Немало шишек мы набили, пытаясь на равных конкурировать с именитыми соперниками, несравненно более искушенными и знающими толк в Игре. Только после позорной серии безобразных поражений мы приноровились наконец-то задействовать свои индивидуальные качества в общих интересах, что и позволило как-то раз свести одну из Игр к ничейному исходу. И это была наша общая ничейная победа; заслуга рассудительности и логичности Патамушты, настойчивости и въедчивости Квази-мена, взвешенности и неторопливости Виэкли, спортивного азарта и авантюризма Свитани, а также некоторых моих качеств, которые, должно быть, тоже существуют.

Так уж вышло, что однажды мы выиграли Игру. Тогда и настали лучшие дни.

Голова 63. Живее всех

Случается, обычно раз в жизни, в один прекрасный момент все вдруг внезапно перестает, перестает быть таким, каким оно было еще вчера. Тогда-то и выясняется, конечно, что все не то, чем кажется, и метаморфоза эта не метафора, не следствие какого-то кошмарного катаклизма, просто одно восприятие необратимо сменяет другое, и истинное оказывается сложным. Вот и мне долгие годы неведомым образом удавалось отсидеться в коконе вымышленного мира, ощущая себя яркой птицей высокого полета, благородного белого оперения и широкого размаха крыльев. Лишь лень сдерживала меня от практических вылетов в реальность; лень и страх, что не смогу обнаружить обратную дорогу домой, в обжитый край привычных представлений. Не берусь сказать, сколь долго длилось это умопомрачение, скрывающее от меня подлинное положение вещей, словно мой разум все эти годы был сдавлен увесистым камнем.

Оказалось, что и в самом деле камнем. В один прекрасный день на нашей свалке разгорелся жуткий пожарище, прожорливый огонь и обнажил корректную картину мира. Да, мой мир в новом свете представал всего-навсего унылой и вечно тлеющей загородной свалкой, а круг общения серыми мусорными пакетами, уходящими в небо от разыгравшейся борьбы стихий: яростного огня и подпевающего тому порывистого ветра против противопоставленных им потоков воды из пожарных шлангов. Сам я, пока какой-то сапог не сдвинул камень с моей слабой сущности, упорно предпочитал мнить себя гордой белой птицей: невзирая на закрадывающиеся уже сомнения, все же я еще осмеливался мечтать, что являюсь на худой конец какой-нибудь хромой чайкой, ладно, поклеванной и потрепанной, не брезгующей помоями и объедками. И все-таки птицей.

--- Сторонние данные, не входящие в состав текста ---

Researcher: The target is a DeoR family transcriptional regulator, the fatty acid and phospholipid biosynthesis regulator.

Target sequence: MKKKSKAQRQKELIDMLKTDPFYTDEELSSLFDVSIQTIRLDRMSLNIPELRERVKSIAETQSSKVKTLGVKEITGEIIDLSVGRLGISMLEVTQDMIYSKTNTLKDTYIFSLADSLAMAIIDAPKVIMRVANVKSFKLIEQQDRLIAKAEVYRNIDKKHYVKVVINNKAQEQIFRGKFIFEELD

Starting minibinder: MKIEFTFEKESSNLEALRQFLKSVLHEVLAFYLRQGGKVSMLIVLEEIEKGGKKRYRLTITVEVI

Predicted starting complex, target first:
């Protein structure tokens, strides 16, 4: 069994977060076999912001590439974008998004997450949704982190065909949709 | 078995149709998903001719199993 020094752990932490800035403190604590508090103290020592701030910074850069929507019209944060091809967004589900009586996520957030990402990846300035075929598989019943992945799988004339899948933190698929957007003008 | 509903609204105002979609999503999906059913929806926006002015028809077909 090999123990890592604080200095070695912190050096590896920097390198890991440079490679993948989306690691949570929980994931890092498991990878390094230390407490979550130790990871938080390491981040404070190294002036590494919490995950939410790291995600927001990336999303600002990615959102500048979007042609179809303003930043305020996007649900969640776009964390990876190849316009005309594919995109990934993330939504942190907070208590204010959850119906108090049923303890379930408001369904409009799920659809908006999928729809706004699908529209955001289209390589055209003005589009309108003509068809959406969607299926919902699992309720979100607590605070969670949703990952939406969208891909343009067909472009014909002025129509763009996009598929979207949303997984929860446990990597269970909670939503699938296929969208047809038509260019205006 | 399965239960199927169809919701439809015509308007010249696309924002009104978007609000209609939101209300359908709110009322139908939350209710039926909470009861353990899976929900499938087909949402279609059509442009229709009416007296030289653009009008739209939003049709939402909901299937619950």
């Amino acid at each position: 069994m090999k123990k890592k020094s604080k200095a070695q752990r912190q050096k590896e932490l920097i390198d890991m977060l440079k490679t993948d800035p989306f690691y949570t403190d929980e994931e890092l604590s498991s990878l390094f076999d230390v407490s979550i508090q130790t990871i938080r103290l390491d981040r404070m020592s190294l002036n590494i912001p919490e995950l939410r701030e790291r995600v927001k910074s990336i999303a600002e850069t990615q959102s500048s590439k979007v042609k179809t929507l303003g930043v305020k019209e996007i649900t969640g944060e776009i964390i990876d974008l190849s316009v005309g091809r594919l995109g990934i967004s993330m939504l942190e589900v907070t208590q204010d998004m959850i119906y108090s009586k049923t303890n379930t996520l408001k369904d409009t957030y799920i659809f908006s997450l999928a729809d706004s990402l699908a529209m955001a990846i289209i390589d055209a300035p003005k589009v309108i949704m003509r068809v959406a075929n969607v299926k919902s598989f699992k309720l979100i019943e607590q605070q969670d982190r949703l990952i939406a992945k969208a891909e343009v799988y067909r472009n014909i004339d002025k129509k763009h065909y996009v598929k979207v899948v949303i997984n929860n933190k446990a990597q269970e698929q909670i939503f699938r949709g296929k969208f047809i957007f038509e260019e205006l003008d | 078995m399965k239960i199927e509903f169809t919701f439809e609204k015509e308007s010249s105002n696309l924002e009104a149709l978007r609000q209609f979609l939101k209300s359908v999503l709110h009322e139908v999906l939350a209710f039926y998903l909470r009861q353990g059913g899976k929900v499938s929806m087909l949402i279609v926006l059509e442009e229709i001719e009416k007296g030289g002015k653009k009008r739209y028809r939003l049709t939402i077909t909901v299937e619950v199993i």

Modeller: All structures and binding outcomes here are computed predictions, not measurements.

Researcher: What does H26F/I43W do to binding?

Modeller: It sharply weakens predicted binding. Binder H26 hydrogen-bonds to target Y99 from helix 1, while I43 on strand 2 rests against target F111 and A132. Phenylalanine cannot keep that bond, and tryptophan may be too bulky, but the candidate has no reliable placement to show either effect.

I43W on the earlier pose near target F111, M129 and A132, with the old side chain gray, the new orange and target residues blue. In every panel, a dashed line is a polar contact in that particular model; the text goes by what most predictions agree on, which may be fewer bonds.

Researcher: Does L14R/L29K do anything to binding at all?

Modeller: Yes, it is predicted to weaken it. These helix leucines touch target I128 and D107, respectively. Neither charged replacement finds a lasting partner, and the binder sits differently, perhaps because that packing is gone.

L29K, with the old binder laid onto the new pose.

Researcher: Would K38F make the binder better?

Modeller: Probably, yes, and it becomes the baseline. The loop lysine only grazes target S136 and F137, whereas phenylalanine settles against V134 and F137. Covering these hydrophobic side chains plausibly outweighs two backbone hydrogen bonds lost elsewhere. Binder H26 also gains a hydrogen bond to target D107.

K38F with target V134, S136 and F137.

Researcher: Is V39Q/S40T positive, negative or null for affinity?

Наверное, стоит сказать запоздалое спасибо той беспристрастной ноге судьбы, что разула мне глаза на суть, приотворяя воздушные коридоры в пространства иных помыслов и порывов; да, стыдно сказать, я оказался обычным белым пакетом с пестрым супермаркетным логотипом и призывом купить продукт у них, а не у тех, конкурирующих; пакетом, использованным в конце карьеры под вынос мусора. Поддаваясь актуальному курсу ветра и взмывая вверх, мне волей-неволей приходилось пристально всматриваться в продолговатую пустоту, зияющую внутри меня, и вместо былой белой безупречности я усматривал лишь картофельные ошметки и пару крепко налипших по бокам окурков. Только высота и воздух высвободили меня от приобретенного через прежний опыт налета, хотя к тому времени я уже безнадежно отбился от стаи старых друзей – профессиональных серых и черных мусорных пакетов, предназначенных для помойки с самого своего рождения.